What to produce:
Nothing but the lines below from the one that contains "The mutant combining" through the one that contains "S50N beside the target's A15." should be retyped, exactly and including both ends. Do not include pictures.

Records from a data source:
-------------------------
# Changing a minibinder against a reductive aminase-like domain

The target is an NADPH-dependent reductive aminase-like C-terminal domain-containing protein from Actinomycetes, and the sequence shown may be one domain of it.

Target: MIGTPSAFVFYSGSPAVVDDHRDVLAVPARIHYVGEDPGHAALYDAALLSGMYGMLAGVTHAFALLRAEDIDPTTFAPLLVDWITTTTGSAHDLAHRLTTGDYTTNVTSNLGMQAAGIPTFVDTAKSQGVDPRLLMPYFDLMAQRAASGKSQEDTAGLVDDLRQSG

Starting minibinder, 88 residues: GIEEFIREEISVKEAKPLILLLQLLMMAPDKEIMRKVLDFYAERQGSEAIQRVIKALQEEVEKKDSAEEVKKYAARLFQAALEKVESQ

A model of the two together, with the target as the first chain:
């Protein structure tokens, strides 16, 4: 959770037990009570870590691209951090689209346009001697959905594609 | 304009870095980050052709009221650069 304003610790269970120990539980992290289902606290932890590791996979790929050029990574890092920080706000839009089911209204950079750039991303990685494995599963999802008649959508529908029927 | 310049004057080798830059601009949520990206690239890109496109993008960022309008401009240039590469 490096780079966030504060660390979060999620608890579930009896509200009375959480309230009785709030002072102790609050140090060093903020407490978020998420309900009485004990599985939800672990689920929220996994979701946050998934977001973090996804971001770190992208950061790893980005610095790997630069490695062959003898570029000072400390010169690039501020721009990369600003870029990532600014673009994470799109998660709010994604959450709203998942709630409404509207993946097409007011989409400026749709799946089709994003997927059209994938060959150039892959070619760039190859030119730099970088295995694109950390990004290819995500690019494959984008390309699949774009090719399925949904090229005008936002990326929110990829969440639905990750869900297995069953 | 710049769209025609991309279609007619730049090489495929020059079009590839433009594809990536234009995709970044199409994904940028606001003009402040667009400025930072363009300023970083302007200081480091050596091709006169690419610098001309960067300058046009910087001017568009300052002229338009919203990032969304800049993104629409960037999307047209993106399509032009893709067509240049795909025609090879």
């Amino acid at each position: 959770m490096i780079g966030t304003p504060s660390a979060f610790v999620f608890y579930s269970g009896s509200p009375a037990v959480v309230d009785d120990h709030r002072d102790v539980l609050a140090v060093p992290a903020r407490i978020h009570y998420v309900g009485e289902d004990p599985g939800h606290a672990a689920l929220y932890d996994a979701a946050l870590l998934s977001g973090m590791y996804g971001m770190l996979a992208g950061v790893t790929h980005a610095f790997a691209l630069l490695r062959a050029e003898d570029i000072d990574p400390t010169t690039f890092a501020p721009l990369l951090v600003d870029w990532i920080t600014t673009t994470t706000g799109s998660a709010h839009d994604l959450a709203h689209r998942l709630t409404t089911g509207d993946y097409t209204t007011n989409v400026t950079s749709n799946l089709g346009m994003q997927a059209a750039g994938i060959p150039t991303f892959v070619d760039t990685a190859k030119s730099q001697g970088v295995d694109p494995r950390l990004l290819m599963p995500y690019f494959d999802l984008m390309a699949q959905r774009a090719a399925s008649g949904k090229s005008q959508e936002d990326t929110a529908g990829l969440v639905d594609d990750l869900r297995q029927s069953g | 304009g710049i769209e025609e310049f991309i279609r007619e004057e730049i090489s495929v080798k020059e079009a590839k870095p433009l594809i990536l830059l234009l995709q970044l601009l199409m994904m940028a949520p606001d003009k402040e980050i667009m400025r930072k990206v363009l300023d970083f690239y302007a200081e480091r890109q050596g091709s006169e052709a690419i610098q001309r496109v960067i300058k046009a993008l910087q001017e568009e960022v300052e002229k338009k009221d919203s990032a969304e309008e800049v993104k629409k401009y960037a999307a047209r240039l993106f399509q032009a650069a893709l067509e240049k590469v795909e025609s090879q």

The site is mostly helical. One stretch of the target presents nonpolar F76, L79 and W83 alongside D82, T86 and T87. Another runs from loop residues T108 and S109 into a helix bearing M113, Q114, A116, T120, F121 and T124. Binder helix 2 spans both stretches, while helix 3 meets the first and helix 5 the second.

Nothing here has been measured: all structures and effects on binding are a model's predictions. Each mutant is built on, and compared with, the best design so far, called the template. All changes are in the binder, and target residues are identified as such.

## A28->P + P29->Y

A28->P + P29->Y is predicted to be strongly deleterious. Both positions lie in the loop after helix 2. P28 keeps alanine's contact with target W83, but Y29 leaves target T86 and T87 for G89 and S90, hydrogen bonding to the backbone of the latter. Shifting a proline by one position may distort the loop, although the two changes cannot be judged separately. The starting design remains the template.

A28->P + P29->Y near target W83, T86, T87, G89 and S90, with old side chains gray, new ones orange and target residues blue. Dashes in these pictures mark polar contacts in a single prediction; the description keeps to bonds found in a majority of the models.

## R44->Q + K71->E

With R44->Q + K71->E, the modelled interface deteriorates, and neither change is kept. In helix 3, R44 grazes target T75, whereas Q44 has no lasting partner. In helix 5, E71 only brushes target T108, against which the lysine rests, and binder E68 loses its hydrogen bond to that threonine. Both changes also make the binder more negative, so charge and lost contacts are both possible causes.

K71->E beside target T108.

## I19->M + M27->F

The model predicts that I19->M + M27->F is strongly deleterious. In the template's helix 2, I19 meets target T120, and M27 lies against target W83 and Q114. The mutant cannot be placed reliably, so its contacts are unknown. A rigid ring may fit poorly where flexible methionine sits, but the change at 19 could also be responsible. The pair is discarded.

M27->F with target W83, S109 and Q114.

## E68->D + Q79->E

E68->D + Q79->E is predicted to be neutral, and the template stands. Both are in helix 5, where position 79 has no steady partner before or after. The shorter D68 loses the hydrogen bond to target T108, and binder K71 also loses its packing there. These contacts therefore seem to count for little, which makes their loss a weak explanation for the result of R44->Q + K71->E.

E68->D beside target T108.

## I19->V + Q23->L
-------------------------
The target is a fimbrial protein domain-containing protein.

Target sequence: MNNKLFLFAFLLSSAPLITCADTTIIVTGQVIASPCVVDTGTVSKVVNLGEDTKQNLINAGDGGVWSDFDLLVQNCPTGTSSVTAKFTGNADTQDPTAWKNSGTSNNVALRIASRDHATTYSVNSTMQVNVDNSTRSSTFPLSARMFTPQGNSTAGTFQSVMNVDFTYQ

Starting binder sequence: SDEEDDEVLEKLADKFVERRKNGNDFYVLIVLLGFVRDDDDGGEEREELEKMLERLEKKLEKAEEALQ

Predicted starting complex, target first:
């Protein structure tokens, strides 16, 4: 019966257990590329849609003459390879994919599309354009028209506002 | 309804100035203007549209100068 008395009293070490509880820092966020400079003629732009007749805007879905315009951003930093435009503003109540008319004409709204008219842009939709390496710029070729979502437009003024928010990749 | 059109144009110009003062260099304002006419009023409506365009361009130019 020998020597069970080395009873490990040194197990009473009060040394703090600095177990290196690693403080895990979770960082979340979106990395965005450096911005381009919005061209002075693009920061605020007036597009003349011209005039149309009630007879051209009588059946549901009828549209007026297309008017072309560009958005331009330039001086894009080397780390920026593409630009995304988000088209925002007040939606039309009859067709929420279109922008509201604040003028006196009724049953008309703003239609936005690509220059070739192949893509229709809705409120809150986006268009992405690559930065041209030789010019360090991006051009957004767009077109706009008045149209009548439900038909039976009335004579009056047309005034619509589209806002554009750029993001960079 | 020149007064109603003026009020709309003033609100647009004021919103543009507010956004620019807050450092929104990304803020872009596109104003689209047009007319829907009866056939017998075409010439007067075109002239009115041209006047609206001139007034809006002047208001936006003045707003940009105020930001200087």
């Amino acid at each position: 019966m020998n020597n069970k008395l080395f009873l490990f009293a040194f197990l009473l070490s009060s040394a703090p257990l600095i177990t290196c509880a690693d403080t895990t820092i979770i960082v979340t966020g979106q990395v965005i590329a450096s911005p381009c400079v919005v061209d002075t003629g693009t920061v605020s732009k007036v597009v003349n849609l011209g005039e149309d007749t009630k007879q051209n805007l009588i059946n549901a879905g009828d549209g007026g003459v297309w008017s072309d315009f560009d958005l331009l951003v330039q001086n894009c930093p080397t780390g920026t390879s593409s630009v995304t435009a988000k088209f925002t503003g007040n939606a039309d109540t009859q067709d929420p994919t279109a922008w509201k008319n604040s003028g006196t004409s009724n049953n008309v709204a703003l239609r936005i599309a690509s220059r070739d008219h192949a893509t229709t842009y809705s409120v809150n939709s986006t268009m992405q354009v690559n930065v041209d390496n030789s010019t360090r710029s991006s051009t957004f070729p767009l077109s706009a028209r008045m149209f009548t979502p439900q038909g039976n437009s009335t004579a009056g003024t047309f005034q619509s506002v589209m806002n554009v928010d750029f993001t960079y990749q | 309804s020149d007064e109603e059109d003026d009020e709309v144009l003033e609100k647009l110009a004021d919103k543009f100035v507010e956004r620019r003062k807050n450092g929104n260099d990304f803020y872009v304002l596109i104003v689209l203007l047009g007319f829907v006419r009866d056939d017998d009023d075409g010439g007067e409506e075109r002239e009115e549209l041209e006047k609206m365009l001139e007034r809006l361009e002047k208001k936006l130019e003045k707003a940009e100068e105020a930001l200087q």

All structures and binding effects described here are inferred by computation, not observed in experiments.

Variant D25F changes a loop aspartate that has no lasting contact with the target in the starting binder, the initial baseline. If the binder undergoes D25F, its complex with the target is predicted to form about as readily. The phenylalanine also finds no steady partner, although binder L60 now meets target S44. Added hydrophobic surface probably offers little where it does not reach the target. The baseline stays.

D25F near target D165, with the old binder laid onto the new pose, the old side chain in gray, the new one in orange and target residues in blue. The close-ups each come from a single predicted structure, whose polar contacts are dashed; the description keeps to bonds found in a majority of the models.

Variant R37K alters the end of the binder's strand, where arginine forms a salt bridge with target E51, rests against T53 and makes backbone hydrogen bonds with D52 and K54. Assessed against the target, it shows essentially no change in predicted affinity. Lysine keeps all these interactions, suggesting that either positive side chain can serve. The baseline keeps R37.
-------------------------
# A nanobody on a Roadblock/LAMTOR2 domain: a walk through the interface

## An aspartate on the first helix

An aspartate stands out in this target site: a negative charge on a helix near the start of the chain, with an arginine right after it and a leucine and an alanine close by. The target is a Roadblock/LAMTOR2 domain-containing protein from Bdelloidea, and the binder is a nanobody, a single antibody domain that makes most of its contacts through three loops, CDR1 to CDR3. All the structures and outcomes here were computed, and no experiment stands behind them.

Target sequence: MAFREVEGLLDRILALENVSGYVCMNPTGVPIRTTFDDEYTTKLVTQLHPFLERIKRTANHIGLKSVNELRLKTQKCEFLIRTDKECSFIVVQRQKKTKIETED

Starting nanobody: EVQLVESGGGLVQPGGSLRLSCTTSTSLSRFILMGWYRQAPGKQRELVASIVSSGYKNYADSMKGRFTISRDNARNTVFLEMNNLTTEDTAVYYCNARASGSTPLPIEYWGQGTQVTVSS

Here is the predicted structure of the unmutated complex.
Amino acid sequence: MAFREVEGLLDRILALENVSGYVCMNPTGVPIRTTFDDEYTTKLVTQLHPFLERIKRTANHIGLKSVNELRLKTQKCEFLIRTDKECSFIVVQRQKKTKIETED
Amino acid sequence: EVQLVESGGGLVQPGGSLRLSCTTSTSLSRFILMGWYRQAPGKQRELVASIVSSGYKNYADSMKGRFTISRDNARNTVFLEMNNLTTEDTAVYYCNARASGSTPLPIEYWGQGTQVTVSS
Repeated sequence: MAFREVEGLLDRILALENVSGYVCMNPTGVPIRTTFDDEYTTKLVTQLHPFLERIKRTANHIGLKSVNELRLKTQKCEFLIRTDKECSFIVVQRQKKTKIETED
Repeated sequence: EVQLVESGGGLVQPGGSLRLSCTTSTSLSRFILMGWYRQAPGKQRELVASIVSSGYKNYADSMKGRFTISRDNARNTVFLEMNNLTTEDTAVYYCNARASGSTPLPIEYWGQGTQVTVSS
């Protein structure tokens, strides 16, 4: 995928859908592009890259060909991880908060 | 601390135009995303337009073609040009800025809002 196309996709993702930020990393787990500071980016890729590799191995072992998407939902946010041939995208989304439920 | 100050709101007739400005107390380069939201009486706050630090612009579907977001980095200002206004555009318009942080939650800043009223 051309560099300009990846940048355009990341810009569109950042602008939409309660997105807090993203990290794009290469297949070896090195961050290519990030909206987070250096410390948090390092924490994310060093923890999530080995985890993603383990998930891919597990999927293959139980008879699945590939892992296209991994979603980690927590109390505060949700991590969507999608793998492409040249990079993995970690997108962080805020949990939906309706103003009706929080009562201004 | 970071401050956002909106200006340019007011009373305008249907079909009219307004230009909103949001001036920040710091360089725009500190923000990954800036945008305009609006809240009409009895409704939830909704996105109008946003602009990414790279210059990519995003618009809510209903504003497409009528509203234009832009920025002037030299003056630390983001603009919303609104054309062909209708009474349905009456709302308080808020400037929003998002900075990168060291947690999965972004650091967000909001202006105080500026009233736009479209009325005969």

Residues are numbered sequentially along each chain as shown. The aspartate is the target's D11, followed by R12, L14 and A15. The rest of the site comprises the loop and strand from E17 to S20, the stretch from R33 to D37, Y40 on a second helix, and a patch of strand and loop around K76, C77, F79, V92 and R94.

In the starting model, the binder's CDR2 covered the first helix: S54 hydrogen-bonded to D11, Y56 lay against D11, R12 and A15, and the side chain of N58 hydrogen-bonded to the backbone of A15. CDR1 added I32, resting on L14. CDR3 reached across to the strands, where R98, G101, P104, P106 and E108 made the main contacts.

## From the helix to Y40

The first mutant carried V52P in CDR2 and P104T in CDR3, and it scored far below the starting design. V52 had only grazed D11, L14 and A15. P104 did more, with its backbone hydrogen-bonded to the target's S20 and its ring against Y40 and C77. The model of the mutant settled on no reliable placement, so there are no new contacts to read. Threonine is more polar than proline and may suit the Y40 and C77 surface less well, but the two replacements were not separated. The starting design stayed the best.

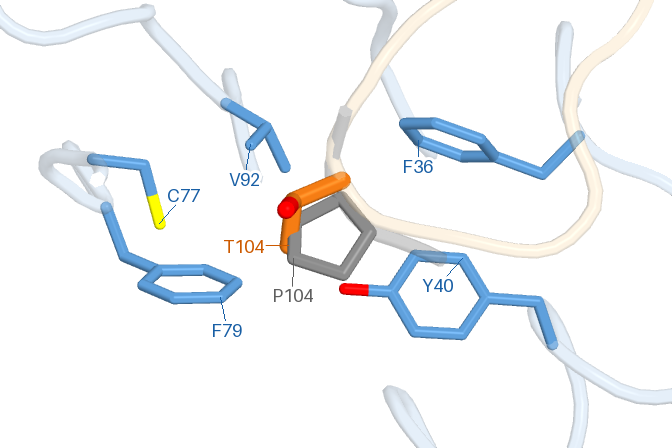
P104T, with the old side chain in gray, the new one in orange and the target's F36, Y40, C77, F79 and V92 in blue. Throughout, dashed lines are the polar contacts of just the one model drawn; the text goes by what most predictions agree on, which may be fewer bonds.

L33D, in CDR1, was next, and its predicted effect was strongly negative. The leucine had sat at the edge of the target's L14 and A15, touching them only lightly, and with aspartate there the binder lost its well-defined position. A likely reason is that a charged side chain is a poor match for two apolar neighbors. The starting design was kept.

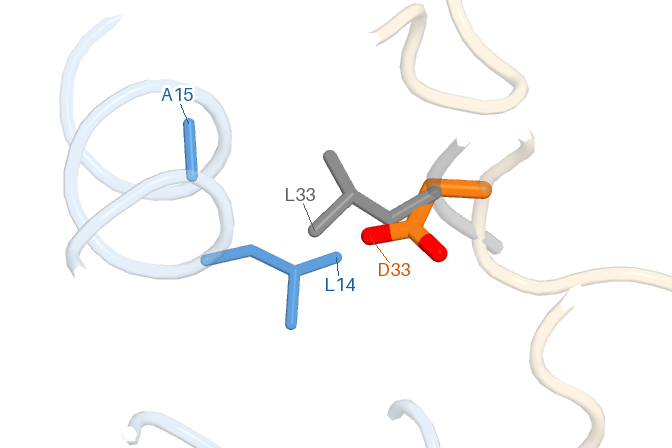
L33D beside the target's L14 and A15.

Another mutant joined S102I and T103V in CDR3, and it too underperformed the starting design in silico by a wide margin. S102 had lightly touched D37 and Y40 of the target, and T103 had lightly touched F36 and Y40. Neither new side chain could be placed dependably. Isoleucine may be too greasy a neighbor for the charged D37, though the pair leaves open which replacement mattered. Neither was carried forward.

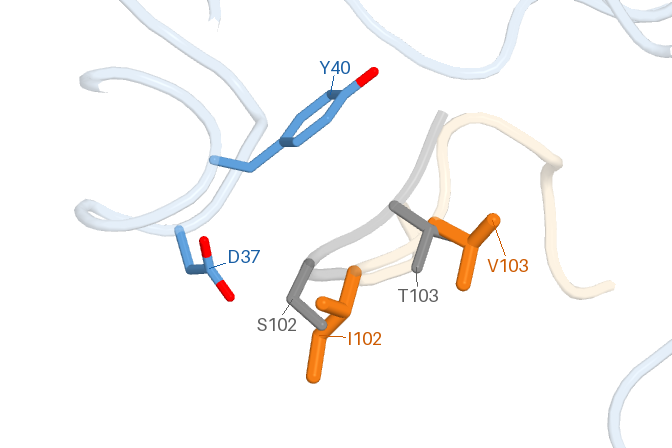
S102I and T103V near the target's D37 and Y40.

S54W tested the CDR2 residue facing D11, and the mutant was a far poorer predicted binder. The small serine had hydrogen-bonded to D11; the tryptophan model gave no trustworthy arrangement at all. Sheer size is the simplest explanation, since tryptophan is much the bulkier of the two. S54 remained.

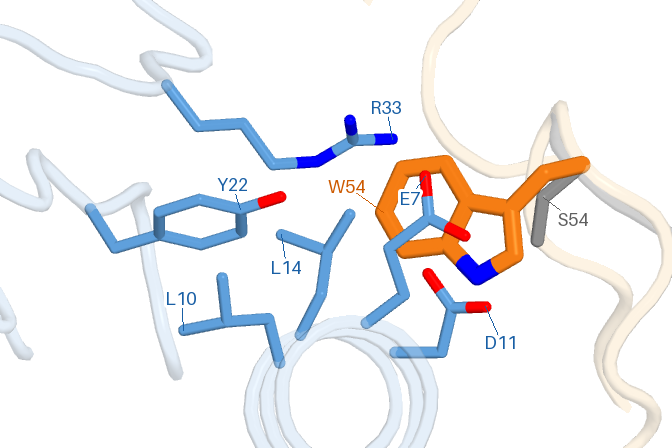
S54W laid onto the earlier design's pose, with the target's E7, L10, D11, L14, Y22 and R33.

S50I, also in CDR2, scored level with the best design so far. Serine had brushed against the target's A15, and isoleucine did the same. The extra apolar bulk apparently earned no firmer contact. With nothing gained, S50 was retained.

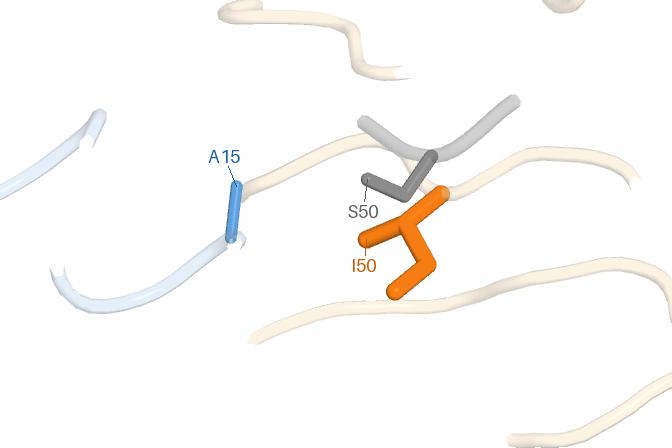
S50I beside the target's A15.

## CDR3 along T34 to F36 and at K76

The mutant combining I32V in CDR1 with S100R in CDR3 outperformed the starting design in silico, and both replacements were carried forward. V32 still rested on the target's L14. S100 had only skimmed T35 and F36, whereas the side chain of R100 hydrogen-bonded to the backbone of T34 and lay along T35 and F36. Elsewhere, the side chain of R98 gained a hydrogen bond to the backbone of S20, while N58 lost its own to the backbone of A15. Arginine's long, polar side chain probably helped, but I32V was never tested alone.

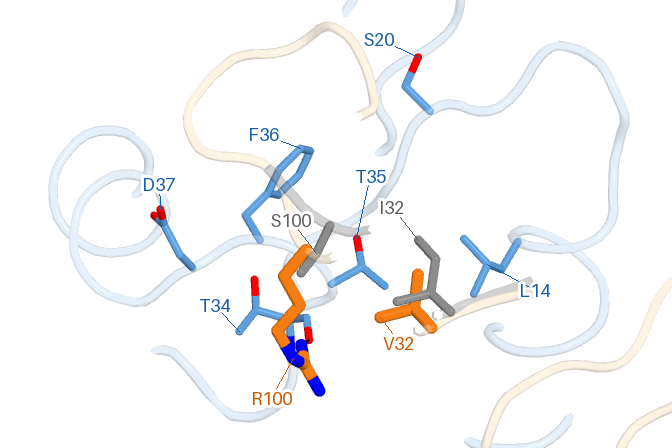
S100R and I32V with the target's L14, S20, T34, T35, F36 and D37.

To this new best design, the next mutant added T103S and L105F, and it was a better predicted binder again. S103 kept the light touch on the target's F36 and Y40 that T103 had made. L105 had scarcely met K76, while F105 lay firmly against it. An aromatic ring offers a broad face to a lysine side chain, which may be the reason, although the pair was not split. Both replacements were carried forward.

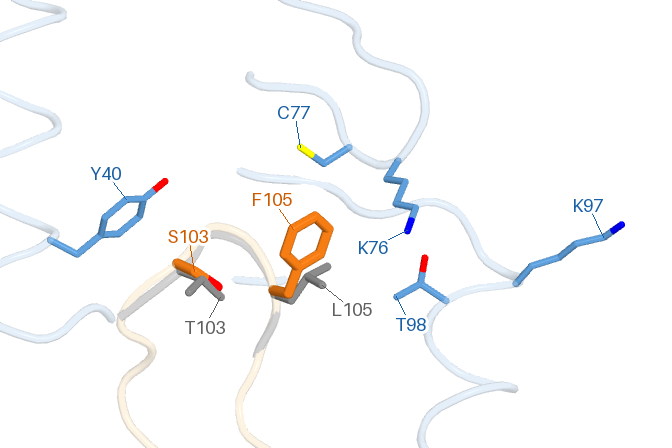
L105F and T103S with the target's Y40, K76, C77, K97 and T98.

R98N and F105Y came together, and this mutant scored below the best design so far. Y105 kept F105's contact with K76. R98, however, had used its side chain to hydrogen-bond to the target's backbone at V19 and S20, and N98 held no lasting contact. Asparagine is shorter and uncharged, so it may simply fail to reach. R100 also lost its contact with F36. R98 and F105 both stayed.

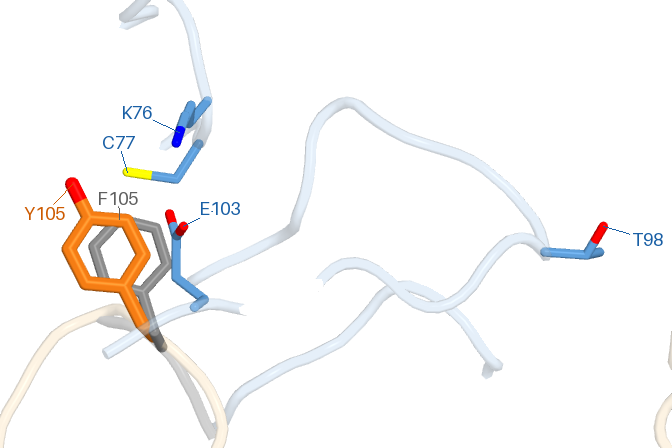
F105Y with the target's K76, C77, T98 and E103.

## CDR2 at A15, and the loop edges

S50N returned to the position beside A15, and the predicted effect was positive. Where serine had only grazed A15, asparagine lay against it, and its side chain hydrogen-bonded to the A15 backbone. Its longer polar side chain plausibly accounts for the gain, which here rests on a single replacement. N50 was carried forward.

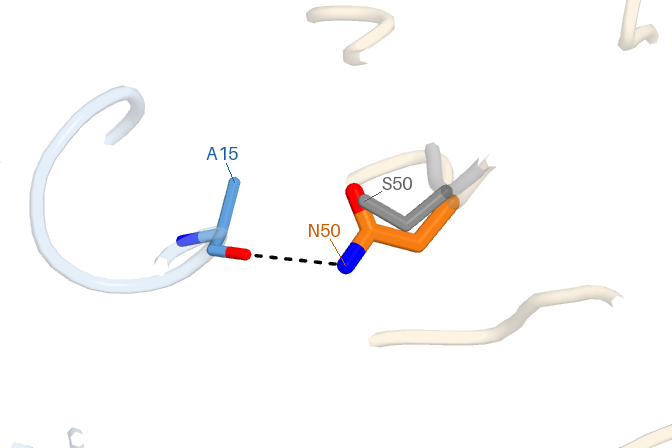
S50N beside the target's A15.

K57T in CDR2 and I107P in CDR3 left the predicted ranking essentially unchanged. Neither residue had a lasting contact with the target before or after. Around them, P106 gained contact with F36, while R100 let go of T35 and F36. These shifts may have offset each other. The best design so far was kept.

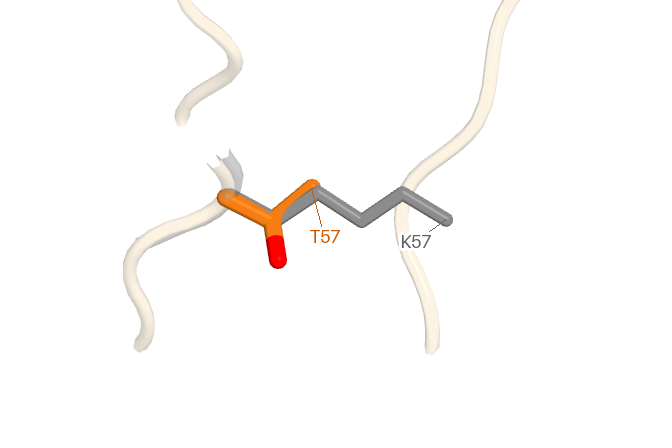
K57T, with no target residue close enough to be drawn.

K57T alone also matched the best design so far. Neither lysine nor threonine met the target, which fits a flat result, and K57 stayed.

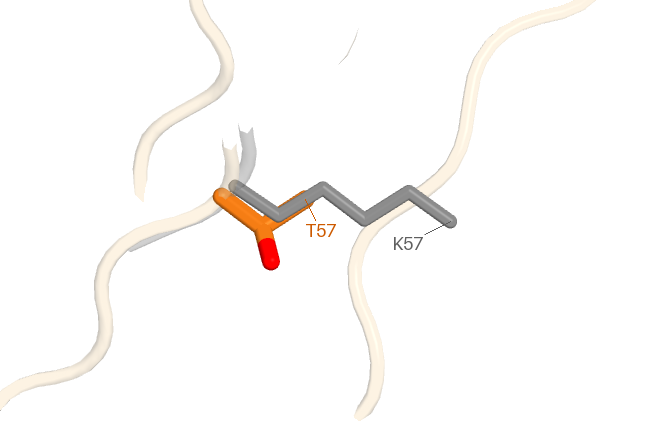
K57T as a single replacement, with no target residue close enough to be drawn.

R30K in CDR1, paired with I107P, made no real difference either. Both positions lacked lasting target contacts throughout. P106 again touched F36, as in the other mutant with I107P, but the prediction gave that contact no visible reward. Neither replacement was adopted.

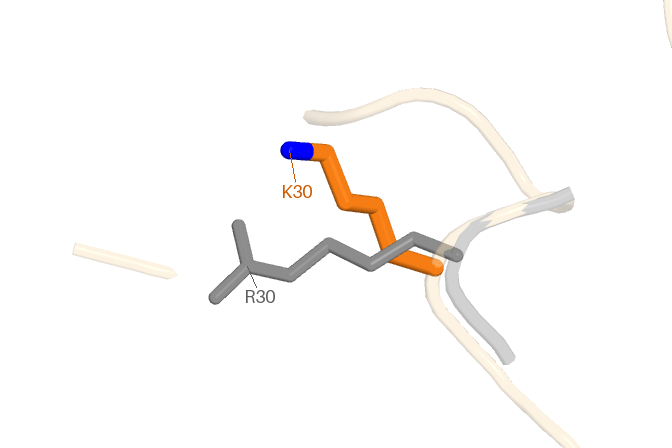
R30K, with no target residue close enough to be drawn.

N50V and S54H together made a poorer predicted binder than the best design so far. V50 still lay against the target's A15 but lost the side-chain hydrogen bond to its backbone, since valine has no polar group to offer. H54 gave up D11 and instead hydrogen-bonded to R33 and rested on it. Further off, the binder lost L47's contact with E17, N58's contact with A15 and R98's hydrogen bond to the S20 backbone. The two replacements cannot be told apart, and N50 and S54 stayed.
-------------------------
Answer to the problem:
The mutant combining I32V in CDR1 with S100R in CDR3 outperformed the starting design in silico, and both replacements were carried forward. V32 still rested on the target's L14. S100 had only skimmed T35 and F36, whereas the side chain of R100 hydrogen-bonded to the backbone of T34 and lay along T35 and F36. Elsewhere, the side chain of R98 gained a hydrogen bond to the backbone of S20, while N58 lost its own to the backbone of A15. Arginine's long, polar side chain probably helped, but I32V was never tested alone.

S100R and I32V with the target's L14, S20, T34, T35, F36 and D37.

To this new best design, the next mutant added T103S and L105F, and it was a better predicted binder again. S103 kept the light touch on the target's F36 and Y40 that T103 had made. L105 had scarcely met K76, while F105 lay firmly against it. An aromatic ring offers a broad face to a lysine side chain, which may be the reason, although the pair was not split. Both replacements were carried forward.

L105F and T103S with the target's Y40, K76, C77, K97 and T98.

R98N and F105Y came together, and this mutant scored below the best design so far. Y105 kept F105's contact with K76. R98, however, had used its side chain to hydrogen-bond to the target's backbone at V19 and S20, and N98 held no lasting contact. Asparagine is shorter and uncharged, so it may simply fail to reach. R100 also lost its contact with F36. R98 and F105 both stayed.

F105Y with the target's K76, C77, T98 and E103.

## CDR2 at A15, and the loop edges

S50N returned to the position beside A15, and the predicted effect was positive. Where serine had only grazed A15, asparagine lay against it, and its side chain hydrogen-bonded to the A15 backbone. Its longer polar side chain plausibly accounts for the gain, which here rests on a single replacement. N50 was carried forward.

S50N beside the target's A15.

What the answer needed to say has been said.